Separating our app's compile stage and runtime allows us to use more minimal – even distroless images.
The dependencies required for the build and runtime dependencies of an application are different and we need to ensure that we only have runtime dependencies in our Docker image.
rules:
- id: multistage-build
languages:
- dockerfile
message: >-
Missing multistage builds.
severity: INFO
metadata:
category: best-practice
technology:
- dockerfile
patterns:
- pattern: |
FROM $STAGE AS builder
...
- pattern-not-inside: |
FROM $STAGE AS builder
...
FROM $IMAGE
...
paths:
exclude:
- "./vendor/*"
Healthcheck instruction control:
Semgrep is a great tool to find some anti-patterns in our codebase and from a secure by default perspective, it’s always a good practice to include some other controls in our checklist.
If your platform team requires enabling the health check instruction on the dockerfiles we can have this control as well.

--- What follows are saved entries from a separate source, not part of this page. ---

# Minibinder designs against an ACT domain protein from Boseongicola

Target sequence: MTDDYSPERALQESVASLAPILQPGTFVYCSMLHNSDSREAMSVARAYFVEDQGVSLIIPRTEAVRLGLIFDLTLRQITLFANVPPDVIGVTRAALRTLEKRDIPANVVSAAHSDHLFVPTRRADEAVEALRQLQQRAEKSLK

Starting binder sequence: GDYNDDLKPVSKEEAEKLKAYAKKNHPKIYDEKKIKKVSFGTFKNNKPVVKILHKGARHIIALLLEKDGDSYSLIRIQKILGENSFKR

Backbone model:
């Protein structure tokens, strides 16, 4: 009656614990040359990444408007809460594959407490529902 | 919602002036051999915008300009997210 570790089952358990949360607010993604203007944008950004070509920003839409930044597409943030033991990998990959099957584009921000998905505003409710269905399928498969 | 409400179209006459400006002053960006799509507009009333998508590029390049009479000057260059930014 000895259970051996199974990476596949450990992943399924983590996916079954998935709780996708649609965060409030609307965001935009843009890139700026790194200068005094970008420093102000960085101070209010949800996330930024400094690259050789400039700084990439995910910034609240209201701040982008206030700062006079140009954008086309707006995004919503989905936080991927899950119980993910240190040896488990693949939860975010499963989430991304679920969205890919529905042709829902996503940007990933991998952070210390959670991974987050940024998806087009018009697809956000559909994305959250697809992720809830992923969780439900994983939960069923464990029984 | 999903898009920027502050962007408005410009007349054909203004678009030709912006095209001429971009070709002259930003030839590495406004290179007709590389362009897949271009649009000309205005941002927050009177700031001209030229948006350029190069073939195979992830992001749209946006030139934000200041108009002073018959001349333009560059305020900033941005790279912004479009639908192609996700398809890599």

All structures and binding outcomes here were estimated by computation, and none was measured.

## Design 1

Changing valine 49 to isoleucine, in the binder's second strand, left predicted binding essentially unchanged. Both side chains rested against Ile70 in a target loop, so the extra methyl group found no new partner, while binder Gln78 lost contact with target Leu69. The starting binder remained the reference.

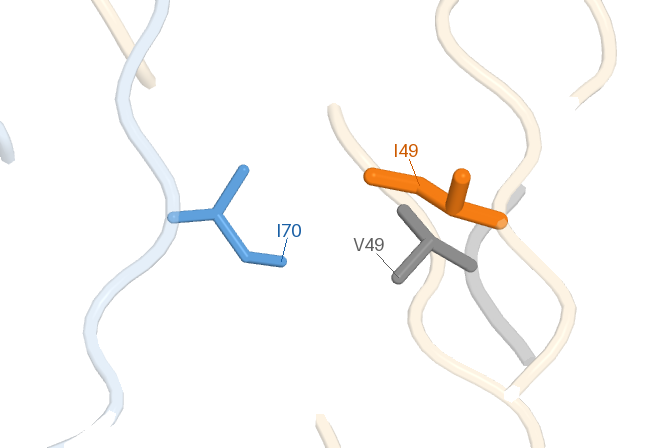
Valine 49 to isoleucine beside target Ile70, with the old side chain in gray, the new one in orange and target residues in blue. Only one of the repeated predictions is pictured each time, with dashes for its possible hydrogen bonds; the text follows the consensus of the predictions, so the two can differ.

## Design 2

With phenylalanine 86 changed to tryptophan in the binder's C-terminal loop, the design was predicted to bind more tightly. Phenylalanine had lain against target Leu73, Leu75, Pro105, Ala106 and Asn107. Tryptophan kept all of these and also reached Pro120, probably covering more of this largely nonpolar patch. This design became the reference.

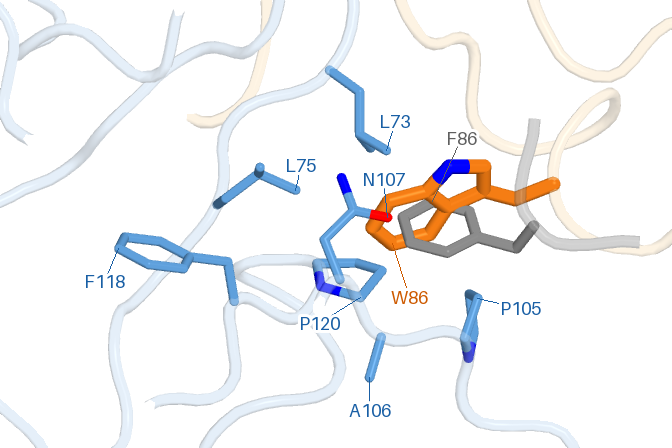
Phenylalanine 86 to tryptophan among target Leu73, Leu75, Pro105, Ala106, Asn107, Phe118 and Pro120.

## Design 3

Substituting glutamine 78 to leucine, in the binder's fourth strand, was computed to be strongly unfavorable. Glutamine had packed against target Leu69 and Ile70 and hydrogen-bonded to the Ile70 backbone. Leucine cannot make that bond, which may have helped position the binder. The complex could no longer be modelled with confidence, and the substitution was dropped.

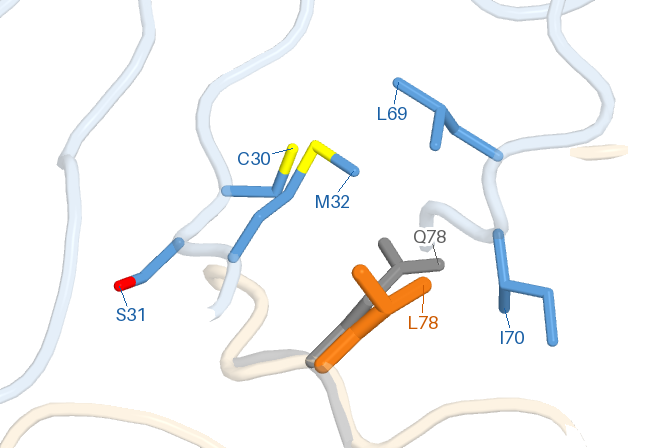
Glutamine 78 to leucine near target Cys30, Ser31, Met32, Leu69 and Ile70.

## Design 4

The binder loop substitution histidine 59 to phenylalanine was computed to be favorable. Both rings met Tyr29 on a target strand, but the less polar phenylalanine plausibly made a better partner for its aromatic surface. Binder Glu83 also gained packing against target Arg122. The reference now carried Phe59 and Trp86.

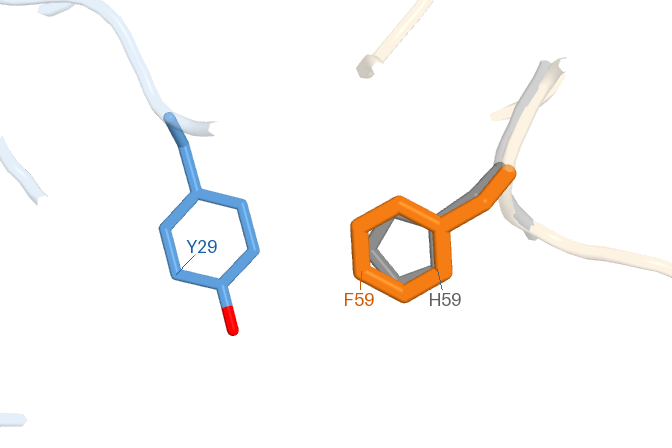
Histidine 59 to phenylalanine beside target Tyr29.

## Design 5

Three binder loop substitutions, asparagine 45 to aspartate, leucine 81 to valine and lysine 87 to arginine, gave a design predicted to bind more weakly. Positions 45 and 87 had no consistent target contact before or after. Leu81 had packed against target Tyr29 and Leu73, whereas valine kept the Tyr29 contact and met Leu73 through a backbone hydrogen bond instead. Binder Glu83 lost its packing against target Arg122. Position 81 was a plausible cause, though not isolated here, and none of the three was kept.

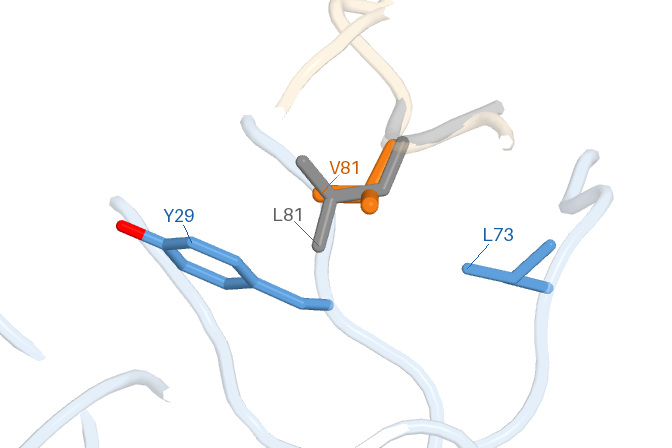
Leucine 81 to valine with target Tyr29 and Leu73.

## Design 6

DevSecOps is all about culture and the tools are just a medium.
rules:
- id: missing-healthcheck
languages:
- dockerfile
message: >-
Missing HEALTHCHECK instruction.
severity: INFO
metadata:
category: best-practice
technology:
- dockerfile
patterns:
- pattern: |
FROM gcr.io/distroless/static-debian10
...
- pattern-not-inside: |
FROM gcr.io/distroless/static-debian10
...
HEALTHCHECK $F
...
paths:
exclude:
- "./vendor/*"
Security incidents usually do not arise from a single major mistake, but consecutive mistakes. With the measures we can take, it is possible to break or reduce this chain of errors or reduce the impact of security incidents.
By using secure by default strategies, we can write customized policies for our organization and put them into use in a short time.
You can find all the examples at github.